■ The task: Only one stretch of the data below is needed. Output the lines from the one with "## Trial 1: A73Y/F81H" up to and including the one with "A73Y/F81H was predicted", exactly as they stand.

** Opening Task input block **

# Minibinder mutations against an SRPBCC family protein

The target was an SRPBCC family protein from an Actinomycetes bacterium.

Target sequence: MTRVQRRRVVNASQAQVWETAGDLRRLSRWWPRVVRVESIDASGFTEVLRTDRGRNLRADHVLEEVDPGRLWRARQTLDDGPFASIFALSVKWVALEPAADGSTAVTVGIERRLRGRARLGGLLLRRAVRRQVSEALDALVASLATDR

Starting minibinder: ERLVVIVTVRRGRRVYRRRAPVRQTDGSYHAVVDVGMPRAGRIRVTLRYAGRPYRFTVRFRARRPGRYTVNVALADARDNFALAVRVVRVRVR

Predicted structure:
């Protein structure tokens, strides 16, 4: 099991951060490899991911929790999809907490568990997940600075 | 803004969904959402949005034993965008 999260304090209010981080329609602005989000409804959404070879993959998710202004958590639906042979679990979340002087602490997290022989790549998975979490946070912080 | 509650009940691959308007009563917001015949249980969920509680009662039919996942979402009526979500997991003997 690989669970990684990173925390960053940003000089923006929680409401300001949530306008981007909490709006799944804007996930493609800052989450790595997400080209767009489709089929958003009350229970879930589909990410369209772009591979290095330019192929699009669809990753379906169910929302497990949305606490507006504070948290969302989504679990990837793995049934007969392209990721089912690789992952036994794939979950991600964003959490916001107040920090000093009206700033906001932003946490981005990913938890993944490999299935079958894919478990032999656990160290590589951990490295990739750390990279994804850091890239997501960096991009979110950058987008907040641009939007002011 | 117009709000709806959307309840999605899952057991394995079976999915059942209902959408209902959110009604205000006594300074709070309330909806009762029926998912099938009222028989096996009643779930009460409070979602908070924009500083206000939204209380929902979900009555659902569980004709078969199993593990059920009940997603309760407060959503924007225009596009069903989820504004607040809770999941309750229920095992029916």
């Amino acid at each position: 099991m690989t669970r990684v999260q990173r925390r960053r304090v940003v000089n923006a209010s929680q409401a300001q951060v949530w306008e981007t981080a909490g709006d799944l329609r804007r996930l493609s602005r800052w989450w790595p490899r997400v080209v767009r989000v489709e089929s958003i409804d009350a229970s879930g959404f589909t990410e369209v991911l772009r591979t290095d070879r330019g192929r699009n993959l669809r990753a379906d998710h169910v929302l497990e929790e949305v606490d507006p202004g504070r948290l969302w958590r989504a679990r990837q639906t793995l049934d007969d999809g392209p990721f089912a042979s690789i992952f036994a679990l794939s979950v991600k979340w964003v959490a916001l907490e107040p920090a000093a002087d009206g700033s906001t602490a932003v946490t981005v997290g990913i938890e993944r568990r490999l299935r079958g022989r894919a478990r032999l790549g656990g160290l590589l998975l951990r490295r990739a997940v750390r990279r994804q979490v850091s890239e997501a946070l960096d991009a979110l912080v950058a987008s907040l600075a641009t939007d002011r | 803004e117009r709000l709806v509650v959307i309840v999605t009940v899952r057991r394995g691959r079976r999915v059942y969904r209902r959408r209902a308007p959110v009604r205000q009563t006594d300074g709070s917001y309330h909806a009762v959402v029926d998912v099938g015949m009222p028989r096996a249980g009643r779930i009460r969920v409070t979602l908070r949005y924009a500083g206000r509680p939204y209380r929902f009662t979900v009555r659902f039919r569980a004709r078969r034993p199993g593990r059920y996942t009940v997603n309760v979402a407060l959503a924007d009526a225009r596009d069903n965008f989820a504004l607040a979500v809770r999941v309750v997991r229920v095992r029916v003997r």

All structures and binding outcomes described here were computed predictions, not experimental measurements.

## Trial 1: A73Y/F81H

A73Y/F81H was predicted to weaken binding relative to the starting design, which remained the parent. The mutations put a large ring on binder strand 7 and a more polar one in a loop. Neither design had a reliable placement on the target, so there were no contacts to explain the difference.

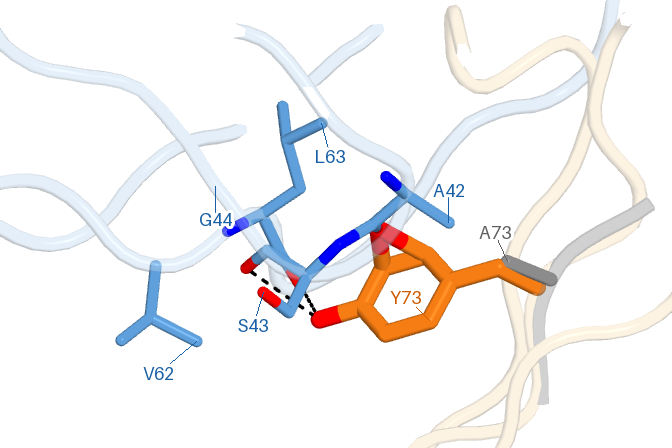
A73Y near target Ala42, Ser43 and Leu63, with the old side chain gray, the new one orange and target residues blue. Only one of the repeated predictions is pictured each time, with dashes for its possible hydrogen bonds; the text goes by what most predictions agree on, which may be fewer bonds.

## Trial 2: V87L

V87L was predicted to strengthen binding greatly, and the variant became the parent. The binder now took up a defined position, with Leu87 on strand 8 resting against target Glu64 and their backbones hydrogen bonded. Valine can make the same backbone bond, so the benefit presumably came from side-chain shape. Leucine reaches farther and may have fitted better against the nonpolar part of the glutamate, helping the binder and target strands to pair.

** Closing Task input block **

■ Exercise answer:
## Trial 1: A73Y/F81H

A73Y/F81H was predicted to weaken binding relative to the starting design, which remained the parent. The mutations put a large ring on binder strand 7 and a more polar one in a loop. Neither design had a reliable placement on the target, so there were no contacts to explain the difference.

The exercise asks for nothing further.